▸ **Exercise details**: Search the entries for the word "MSFMARLLKRLFAQFLEQMGDDEELVAIISGLVAEAKTDREAQEVGYLILEALKNPDEFKEKFERRRRRRRRRR" and pull out each line that has it.

▸ **Data provided**:
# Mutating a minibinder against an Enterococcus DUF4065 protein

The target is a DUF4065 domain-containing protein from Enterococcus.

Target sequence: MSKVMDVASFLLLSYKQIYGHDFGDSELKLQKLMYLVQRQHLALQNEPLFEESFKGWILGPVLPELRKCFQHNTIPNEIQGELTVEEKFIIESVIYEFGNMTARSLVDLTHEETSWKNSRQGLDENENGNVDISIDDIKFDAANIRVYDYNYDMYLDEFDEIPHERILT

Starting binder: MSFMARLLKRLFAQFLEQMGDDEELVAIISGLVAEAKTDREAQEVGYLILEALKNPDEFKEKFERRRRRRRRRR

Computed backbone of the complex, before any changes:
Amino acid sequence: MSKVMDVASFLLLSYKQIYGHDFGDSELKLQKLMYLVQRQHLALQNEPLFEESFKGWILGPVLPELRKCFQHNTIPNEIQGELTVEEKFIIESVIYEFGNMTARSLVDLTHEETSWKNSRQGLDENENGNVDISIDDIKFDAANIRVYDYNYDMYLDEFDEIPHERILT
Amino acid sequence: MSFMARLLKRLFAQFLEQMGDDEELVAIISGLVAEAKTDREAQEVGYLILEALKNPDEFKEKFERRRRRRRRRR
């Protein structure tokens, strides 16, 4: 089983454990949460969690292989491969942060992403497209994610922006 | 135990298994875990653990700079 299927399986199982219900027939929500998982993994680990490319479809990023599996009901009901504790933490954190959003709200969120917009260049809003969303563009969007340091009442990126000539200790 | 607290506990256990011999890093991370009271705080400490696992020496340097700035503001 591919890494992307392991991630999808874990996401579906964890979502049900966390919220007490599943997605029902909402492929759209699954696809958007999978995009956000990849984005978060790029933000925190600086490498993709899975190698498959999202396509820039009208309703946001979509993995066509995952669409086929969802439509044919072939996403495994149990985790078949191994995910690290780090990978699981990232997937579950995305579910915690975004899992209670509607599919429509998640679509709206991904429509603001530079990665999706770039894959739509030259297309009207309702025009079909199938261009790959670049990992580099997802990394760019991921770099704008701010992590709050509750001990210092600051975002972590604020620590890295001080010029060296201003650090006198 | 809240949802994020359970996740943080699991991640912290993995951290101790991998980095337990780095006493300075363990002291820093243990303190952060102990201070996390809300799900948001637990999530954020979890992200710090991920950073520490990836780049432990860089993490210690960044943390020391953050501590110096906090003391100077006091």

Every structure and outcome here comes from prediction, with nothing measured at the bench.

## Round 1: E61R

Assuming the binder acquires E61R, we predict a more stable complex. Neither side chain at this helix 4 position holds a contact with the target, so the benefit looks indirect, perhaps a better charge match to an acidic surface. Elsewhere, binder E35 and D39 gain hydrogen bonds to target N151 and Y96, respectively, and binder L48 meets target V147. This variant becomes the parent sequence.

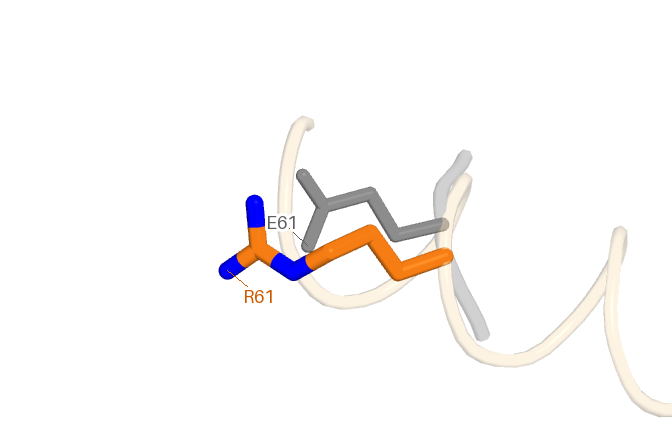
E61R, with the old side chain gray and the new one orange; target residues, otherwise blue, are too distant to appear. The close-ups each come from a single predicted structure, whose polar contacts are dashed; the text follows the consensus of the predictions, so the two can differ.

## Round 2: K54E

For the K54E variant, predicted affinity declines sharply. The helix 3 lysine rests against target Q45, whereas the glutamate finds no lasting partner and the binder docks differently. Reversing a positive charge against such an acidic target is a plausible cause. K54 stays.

▸ **Result below**:
Starting binder: MSFMARLLKRLFAQFLEQMGDDEELVAIISGLVAEAKTDREAQEVGYLILEALKNPDEFKEKFERRRRRRRRRR
Amino acid sequence: MSFMARLLKRLFAQFLEQMGDDEELVAIISGLVAEAKTDREAQEVGYLILEALKNPDEFKEKFERRRRRRRRRR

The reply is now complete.